Notre modèle prévoit une forte chute de l’investissement du fait du changement démographique. Ce résultat est très logique : dans un modèle macroéconomique standard, l’investissement de long terme est proportionnel à la croissance totale du PIB. Or, les projections démographiques prévoient une chute importante du taux de croissance de la population mondiale. Ceci fait directement chuter le taux de croissance du PIB, et donc l’investissement devrait donc fortement chuter. Cette chute de l’investissement est un phénomène tout à fait naturel que l’on observe dans les pays dont la croissance démographique chute, mais peu d’économistes ont reconnu l’importance de ce phénomène sur la détermination de l’inflation.

Est-ce qu’on devrait donc plutôt s’attendre à de la déflation dans les décennies à venir ? Cela dépendra de deux facteurs : la réponse de la politique monétaire, et la réponse de la politique fiscale.

En principe, une politique monétaire bien conduite peut éviter l’effet déflationniste du vieillissement de la population en baissant suffisamment les taux d’intérêts nominaux. Si notre étude est correcte, dans le long-terme, les taux nominaux devraient être 120 points de base plus bas qu’ils ne le sont aujourd’hui. Le problème en pratique est que les taux nominaux sont déjà très bas, donc il sera difficile de les baisser davantage. Si les banques centrales ne trouvent pas de moyen de baisser les taux en dessous de zéro, ou d’augmenter leur cible d’inflation moyenne, on pourrait s’attendre (toutes choses égales par ailleurs) a de la déflation. Ou du moins, cela sera une force de lutte contre d’autres phénomènes inflationnistes.

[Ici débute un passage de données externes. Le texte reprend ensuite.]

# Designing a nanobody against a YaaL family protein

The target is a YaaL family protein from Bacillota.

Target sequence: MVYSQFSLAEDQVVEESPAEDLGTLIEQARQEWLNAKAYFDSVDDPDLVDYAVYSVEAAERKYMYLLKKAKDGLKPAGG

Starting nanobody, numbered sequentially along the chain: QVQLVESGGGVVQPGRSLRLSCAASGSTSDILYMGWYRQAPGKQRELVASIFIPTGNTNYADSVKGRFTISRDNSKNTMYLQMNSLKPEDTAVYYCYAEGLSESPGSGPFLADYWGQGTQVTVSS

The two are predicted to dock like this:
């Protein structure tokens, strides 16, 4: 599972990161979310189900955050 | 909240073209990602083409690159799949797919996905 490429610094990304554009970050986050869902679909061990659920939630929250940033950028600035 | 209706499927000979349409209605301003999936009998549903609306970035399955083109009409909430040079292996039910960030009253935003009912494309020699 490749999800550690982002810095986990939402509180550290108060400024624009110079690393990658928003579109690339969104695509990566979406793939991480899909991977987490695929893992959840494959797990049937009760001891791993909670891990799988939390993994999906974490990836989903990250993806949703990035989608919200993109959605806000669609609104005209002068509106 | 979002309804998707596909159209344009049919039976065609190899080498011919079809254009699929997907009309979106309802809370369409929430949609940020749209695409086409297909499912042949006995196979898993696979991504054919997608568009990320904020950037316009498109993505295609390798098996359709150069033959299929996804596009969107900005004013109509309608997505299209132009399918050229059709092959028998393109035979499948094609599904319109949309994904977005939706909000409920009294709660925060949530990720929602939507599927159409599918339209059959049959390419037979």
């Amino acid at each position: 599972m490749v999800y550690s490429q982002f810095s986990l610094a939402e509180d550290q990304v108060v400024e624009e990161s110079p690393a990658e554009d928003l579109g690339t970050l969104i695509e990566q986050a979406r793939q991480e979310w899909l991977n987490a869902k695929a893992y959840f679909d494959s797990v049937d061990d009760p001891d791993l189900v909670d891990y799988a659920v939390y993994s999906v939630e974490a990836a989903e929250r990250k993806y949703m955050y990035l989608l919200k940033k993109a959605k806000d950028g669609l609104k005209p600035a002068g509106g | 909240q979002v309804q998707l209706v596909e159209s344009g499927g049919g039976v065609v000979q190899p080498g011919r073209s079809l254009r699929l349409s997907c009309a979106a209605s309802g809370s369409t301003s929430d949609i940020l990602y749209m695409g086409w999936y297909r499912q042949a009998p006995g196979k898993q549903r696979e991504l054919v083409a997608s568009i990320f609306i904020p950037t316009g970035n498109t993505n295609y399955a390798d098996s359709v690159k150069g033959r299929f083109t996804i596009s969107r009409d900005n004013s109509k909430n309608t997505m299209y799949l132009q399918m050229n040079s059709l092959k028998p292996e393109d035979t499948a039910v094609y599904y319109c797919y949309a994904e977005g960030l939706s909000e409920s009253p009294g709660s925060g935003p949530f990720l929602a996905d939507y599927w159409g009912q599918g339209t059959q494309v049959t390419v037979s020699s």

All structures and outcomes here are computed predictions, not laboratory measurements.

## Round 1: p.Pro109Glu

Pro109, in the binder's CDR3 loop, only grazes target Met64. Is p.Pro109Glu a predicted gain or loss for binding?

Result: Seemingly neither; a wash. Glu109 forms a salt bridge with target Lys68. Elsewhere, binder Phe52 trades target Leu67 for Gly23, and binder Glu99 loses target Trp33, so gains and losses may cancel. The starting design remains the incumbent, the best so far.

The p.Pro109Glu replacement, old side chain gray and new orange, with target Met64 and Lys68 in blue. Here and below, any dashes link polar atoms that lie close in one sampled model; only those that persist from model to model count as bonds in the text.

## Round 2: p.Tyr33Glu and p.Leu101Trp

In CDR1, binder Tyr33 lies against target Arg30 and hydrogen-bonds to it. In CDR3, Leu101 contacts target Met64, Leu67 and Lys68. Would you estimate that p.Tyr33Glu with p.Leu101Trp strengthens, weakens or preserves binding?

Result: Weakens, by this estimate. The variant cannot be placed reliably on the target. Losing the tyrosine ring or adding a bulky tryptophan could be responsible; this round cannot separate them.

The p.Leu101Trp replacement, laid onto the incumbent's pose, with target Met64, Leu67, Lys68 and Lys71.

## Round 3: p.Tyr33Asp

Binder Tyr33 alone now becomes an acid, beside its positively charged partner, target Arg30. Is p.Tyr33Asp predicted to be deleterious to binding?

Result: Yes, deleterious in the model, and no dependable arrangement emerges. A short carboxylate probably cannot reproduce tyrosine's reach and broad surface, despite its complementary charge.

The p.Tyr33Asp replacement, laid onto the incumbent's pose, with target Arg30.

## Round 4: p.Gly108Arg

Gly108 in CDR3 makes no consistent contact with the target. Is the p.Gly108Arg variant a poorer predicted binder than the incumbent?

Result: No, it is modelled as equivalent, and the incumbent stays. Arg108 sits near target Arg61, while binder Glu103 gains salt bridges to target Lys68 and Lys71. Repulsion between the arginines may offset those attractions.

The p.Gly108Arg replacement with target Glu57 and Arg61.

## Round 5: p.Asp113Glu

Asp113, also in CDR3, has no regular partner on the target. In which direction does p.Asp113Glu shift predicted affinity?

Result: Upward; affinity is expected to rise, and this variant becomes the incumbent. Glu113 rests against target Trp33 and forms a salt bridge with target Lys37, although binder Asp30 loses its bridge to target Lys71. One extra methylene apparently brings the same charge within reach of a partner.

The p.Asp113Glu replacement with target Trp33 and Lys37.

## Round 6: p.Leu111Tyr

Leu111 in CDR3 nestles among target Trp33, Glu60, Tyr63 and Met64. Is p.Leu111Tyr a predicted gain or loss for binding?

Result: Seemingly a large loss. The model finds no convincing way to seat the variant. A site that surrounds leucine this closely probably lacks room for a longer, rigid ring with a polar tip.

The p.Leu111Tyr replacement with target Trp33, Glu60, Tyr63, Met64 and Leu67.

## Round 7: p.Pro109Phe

L’un de ces phénomènes est justement la politique fiscale. En réponse à la crise économique mondiale générée par le covid-19, les gouvernements du monde entier ont beaucoup augmenté la dette publique. Dans notre modèle, une telle augmentation de la dette publique mondiale a l’effet inverse du changement démographique : elle consiste en un accroissement de l’offre d’actifs mondiaux, et donc augmente les taux d’équilibre et l’inflation. Une autre façon de répondre à votre question est donc de dire que le changement démographique laisse une certaine place aux gouvernements pour augmenter la dette publique sans pour autant que les taux d’intérêts augmentent ou qu’il y ait de l’inflation.

Votre étude compare 25 pays, quelles sont les principales différences observées dans votre analyse ?

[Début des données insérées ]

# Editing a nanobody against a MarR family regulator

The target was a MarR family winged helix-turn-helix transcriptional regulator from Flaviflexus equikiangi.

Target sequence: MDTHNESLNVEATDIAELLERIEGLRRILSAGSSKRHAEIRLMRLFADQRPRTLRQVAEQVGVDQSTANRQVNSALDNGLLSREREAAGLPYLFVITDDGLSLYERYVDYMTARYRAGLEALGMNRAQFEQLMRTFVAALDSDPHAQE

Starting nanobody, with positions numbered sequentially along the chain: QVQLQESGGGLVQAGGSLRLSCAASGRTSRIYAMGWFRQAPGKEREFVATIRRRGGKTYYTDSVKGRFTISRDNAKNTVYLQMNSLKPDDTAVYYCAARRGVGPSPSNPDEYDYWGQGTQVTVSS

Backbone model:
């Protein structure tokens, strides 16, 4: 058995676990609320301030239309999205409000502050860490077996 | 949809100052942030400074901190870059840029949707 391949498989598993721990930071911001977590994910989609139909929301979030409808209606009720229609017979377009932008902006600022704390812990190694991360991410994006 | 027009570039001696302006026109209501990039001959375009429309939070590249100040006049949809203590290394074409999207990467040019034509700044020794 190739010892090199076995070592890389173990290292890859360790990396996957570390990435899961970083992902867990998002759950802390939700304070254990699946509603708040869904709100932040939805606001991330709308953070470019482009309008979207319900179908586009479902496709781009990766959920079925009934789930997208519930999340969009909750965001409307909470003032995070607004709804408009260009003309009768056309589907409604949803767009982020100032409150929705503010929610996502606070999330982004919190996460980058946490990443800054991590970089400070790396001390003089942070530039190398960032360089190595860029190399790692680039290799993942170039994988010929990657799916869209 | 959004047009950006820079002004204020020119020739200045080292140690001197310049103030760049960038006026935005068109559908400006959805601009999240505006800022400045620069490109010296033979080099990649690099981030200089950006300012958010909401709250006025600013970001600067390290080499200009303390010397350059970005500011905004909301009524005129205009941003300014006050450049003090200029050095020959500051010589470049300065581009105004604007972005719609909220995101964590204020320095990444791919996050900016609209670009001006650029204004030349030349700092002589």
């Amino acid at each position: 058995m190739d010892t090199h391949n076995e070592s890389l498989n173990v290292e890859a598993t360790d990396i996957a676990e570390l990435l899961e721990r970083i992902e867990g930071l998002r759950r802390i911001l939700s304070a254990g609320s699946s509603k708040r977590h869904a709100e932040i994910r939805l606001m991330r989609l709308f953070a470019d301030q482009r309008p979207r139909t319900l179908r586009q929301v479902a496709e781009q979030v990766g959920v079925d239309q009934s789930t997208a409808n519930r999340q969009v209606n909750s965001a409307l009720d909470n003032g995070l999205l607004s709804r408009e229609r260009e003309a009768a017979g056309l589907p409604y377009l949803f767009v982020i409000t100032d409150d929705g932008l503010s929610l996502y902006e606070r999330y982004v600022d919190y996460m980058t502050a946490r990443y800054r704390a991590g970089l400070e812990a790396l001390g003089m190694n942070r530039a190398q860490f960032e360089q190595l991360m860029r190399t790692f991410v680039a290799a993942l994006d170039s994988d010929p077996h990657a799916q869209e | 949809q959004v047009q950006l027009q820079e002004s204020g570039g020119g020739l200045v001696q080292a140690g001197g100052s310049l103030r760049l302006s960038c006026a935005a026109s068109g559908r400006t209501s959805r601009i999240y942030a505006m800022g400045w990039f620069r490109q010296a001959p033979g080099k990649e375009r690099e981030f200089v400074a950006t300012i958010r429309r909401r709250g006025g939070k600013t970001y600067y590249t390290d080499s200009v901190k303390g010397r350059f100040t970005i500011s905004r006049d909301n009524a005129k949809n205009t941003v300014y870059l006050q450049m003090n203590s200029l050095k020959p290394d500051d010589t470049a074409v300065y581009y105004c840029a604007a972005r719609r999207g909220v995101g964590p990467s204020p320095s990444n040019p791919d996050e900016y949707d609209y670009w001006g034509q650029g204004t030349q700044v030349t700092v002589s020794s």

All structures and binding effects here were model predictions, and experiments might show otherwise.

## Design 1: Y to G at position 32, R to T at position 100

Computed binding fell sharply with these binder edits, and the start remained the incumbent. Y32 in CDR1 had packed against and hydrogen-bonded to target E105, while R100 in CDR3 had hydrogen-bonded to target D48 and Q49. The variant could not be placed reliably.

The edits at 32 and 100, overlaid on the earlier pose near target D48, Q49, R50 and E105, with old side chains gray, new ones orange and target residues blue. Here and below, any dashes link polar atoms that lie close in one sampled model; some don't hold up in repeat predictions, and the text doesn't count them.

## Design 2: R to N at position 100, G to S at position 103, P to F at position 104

Les 25 pays que nous étudions ont des démographies très différentes. Au Japon et en Allemagne, par exemple, la population a déjà beaucoup vieilli et les projections impliquent une démographie relativement stable dans les décennies à venir. En revanche, en Chine et en Inde, la population va beaucoup vieillir. La France et les Etats-Unis sont entre les deux.

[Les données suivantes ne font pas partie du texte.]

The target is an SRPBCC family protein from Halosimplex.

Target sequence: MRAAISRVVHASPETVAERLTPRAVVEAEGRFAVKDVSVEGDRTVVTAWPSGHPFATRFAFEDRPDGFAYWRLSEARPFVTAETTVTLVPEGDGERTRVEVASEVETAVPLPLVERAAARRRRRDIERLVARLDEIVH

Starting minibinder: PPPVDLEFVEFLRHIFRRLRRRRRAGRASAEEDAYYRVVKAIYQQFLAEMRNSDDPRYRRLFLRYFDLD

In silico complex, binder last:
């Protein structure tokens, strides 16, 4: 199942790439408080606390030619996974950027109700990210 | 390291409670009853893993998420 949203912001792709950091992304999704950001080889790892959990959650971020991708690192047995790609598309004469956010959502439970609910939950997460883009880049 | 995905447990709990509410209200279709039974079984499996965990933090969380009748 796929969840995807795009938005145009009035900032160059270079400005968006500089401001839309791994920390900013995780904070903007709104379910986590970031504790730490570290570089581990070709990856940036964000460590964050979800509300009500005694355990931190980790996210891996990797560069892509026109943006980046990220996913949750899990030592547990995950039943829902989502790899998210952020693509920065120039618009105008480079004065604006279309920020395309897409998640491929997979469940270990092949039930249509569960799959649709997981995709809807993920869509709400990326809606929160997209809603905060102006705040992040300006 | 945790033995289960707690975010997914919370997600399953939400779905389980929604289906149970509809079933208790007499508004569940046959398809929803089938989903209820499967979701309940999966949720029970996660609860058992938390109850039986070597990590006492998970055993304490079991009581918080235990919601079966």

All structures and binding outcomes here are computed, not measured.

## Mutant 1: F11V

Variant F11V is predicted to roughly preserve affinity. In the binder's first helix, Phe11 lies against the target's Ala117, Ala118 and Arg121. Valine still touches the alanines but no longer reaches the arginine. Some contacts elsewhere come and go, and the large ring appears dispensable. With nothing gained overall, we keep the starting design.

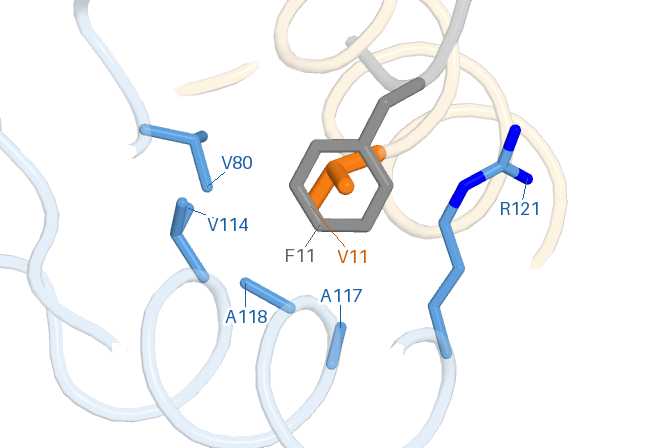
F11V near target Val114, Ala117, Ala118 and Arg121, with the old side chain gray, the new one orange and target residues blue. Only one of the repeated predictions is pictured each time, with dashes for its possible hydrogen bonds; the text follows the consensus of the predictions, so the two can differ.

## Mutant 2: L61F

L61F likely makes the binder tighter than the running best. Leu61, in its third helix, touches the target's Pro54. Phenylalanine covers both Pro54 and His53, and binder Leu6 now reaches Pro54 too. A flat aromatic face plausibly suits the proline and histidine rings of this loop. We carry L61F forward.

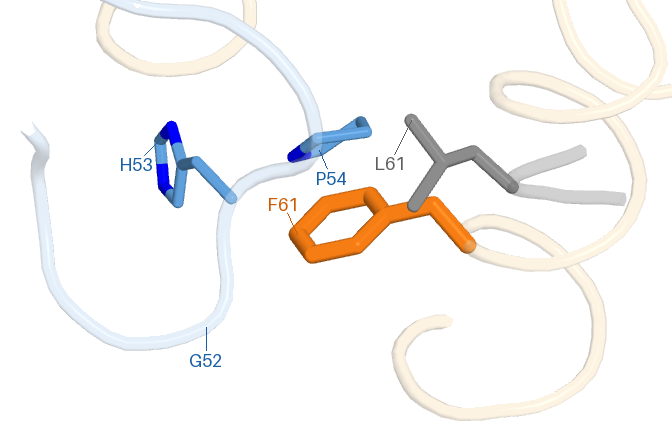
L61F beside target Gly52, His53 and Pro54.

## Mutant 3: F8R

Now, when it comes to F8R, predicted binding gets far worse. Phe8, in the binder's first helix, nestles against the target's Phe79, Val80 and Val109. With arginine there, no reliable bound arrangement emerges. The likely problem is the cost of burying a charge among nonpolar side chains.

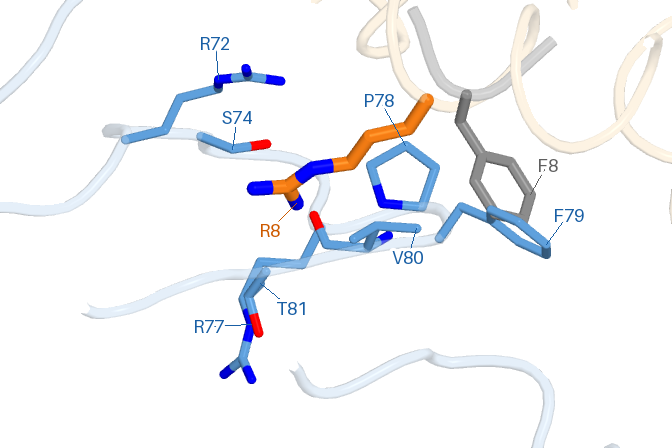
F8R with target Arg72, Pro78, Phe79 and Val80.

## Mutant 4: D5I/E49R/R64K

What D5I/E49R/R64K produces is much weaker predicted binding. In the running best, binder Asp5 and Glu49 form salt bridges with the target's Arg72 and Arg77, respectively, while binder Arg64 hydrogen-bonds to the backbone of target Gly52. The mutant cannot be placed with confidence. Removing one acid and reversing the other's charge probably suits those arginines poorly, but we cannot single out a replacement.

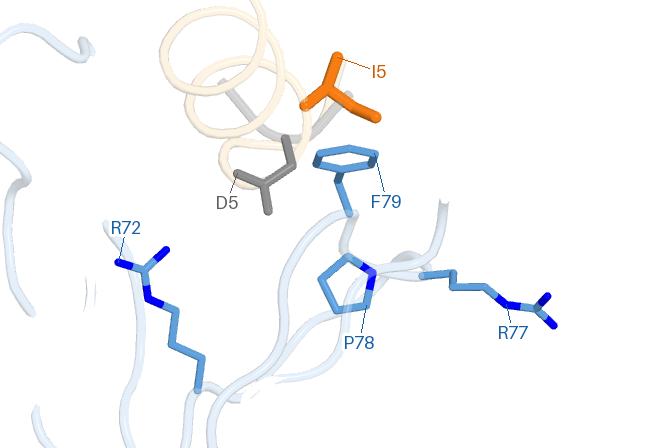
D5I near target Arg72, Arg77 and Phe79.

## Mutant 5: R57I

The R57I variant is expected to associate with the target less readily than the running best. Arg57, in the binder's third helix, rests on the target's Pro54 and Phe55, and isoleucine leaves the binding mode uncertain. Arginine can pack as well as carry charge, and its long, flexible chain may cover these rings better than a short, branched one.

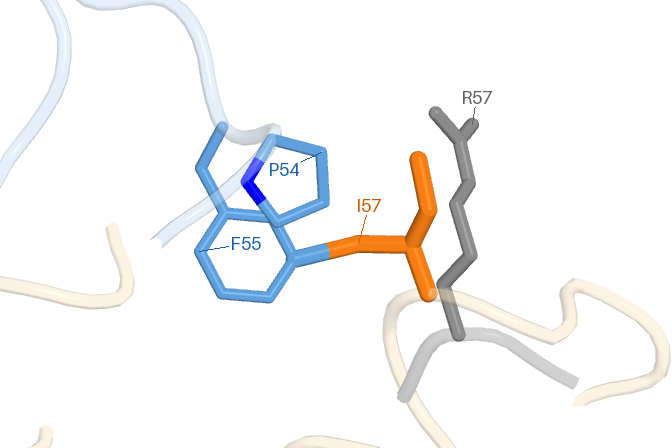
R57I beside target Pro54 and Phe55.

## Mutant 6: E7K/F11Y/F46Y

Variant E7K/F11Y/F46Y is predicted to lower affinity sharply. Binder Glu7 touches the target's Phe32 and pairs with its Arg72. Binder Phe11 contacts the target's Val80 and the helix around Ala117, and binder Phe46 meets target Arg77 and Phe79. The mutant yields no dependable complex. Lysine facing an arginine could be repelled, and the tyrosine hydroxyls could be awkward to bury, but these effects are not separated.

Notre modèle prédit donc que l’excès épargne venue d’Inde et de Chine sera investi en Allemagne et au Japon. Une partie ira aussi aux Etats-Unis. Ce résultat est important, car les Etats-Unis ont déjà une très forte dette externe, alors que la Chine a déjà accumulé des actifs à l’étranger. Nos résultats suggèrent que ce phénomène de « déséquilibre mondial » va continuer. Et ce sera une conséquence tout à fait naturelle de l’inévitable évolution démographique.